Assignment: With pictures omitted, output the records below exactly as they appear.

BEGIN Dataset content

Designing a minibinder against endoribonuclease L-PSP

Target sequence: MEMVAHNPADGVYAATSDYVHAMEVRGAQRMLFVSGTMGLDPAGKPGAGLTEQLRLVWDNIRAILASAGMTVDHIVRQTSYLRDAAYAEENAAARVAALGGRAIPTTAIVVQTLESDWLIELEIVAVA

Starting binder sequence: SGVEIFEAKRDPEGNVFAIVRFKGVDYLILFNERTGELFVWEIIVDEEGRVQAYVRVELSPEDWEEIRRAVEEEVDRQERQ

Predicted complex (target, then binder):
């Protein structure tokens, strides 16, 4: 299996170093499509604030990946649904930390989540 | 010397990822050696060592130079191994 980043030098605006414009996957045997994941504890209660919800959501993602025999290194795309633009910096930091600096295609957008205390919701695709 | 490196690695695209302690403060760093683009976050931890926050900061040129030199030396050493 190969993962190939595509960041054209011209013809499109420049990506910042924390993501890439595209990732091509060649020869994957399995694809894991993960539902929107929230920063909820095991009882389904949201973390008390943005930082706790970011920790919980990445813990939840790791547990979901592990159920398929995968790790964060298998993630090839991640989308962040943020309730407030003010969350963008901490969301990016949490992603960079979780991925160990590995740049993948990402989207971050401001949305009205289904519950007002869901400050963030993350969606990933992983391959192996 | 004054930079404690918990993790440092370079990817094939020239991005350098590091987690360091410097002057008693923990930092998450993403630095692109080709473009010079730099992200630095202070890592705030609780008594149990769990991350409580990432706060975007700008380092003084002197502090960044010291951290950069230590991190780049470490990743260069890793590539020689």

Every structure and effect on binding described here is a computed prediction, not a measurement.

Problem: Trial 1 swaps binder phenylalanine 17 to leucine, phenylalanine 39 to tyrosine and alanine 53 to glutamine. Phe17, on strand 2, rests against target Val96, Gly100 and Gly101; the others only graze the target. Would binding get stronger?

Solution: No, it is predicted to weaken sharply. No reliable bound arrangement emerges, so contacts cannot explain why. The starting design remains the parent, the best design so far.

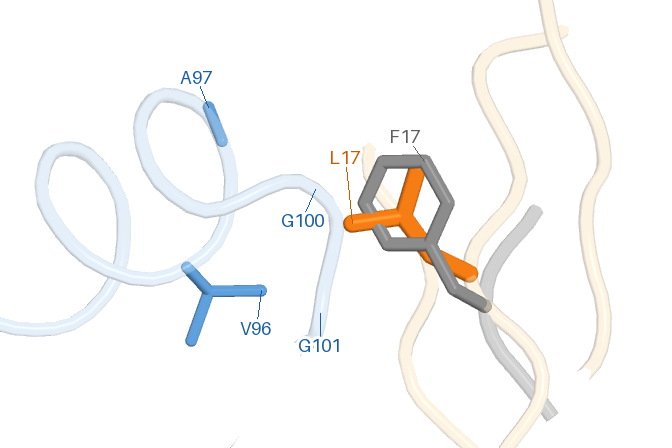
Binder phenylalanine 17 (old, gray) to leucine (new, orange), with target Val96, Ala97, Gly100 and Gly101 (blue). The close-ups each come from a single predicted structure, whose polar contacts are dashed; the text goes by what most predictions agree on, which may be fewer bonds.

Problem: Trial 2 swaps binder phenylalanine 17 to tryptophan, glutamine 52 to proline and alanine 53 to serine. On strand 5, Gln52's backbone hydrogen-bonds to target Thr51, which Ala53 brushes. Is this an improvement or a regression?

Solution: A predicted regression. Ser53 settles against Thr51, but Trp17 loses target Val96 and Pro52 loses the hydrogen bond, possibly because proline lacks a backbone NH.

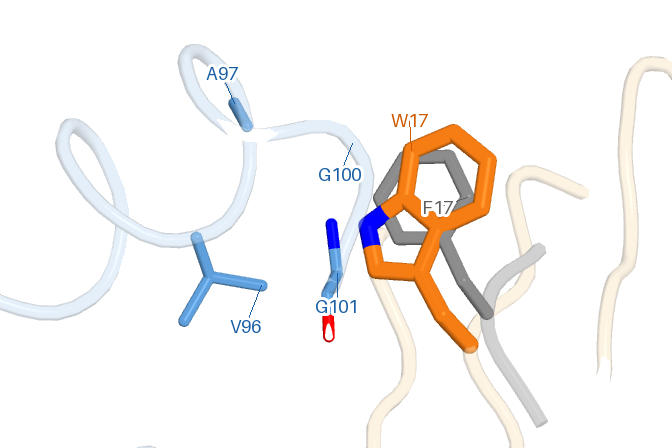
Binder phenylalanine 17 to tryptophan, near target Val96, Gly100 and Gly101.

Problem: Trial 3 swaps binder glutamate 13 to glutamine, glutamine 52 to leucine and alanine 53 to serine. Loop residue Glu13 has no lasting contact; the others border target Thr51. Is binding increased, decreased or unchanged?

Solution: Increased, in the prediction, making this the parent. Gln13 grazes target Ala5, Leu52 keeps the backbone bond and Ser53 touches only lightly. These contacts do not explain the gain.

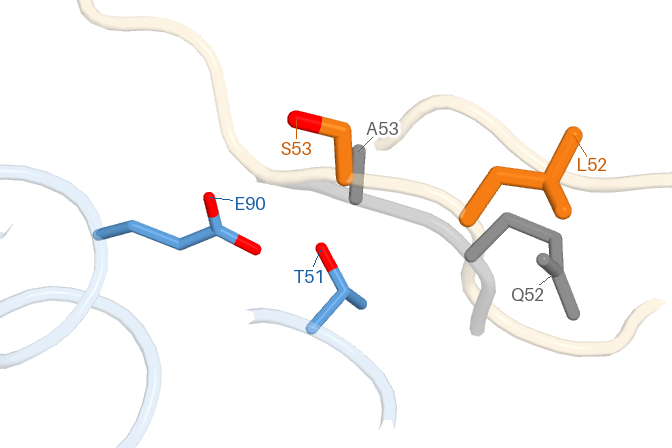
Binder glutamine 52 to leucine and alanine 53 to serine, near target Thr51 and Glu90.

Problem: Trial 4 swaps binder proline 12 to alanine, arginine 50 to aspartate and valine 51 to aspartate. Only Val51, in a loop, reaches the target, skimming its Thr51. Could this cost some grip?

END Dataset content

Result of this task:
Designing a minibinder against endoribonuclease L-PSP

Target sequence: MEMVAHNPADGVYAATSDYVHAMEVRGAQRMLFVSGTMGLDPAGKPGAGLTEQLRLVWDNIRAILASAGMTVDHIVRQTSYLRDAAYAEENAAARVAALGGRAIPTTAIVVQTLESDWLIELEIVAVA

Starting binder sequence: SGVEIFEAKRDPEGNVFAIVRFKGVDYLILFNERTGELFVWEIIVDEEGRVQAYVRVELSPEDWEEIRRAVEEEVDRQERQ

Predicted complex (target, then binder):
């Protein structure tokens, strides 16, 4: 299996170093499509604030990946649904930390989540 | 010397990822050696060592130079191994 980043030098605006414009996957045997994941504890209660919800959501993602025999290194795309633009910096930091600096295609957008205390919701695709 | 490196690695695209302690403060760093683009976050931890926050900061040129030199030396050493 190969993962190939595509960041054209011209013809499109420049990506910042924390993501890439595209990732091509060649020869994957399995694809894991993960539902929107929230920063909820095991009882389904949201973390008390943005930082706790970011920790919980990445813990939840790791547990979901592990159920398929995968790790964060298998993630090839991640989308962040943020309730407030003010969350963008901490969301990016949490992603960079979780991925160990590995740049993948990402989207971050401001949305009205289904519950007002869901400050963030993350969606990933992983391959192996 | 004054930079404690918990993790440092370079990817094939020239991005350098590091987690360091410097002057008693923990930092998450993403630095692109080709473009010079730099992200630095202070890592705030609780008594149990769990991350409580990432706060975007700008380092003084002197502090960044010291951290950069230590991190780049470490990743260069890793590539020689």

Every structure and effect on binding described here is a computed prediction, not a measurement.

Problem: Trial 1 swaps binder phenylalanine 17 to leucine, phenylalanine 39 to tyrosine and alanine 53 to glutamine. Phe17, on strand 2, rests against target Val96, Gly100 and Gly101; the others only graze the target. Would binding get stronger?

Solution: No, it is predicted to weaken sharply. No reliable bound arrangement emerges, so contacts cannot explain why. The starting design remains the parent, the best design so far.

Binder phenylalanine 17 (old, gray) to leucine (new, orange), with target Val96, Ala97, Gly100 and Gly101 (blue). The close-ups each come from a single predicted structure, whose polar contacts are dashed; the text goes by what most predictions agree on, which may be fewer bonds.

Problem: Trial 2 swaps binder phenylalanine 17 to tryptophan, glutamine 52 to proline and alanine 53 to serine. On strand 5, Gln52's backbone hydrogen-bonds to target Thr51, which Ala53 brushes. Is this an improvement or a regression?

Solution: A predicted regression. Ser53 settles against Thr51, but Trp17 loses target Val96 and Pro52 loses the hydrogen bond, possibly because proline lacks a backbone NH.

Binder phenylalanine 17 to tryptophan, near target Val96, Gly100 and Gly101.

Problem: Trial 3 swaps binder glutamate 13 to glutamine, glutamine 52 to leucine and alanine 53 to serine. Loop residue Glu13 has no lasting contact; the others border target Thr51. Is binding increased, decreased or unchanged?

Solution: Increased, in the prediction, making this the parent. Gln13 grazes target Ala5, Leu52 keeps the backbone bond and Ser53 touches only lightly. These contacts do not explain the gain.

Binder glutamine 52 to leucine and alanine 53 to serine, near target Thr51 and Glu90.

Problem: Trial 4 swaps binder proline 12 to alanine, arginine 50 to aspartate and valine 51 to aspartate. Only Val51, in a loop, reaches the target, skimming its Thr51. Could this cost some grip?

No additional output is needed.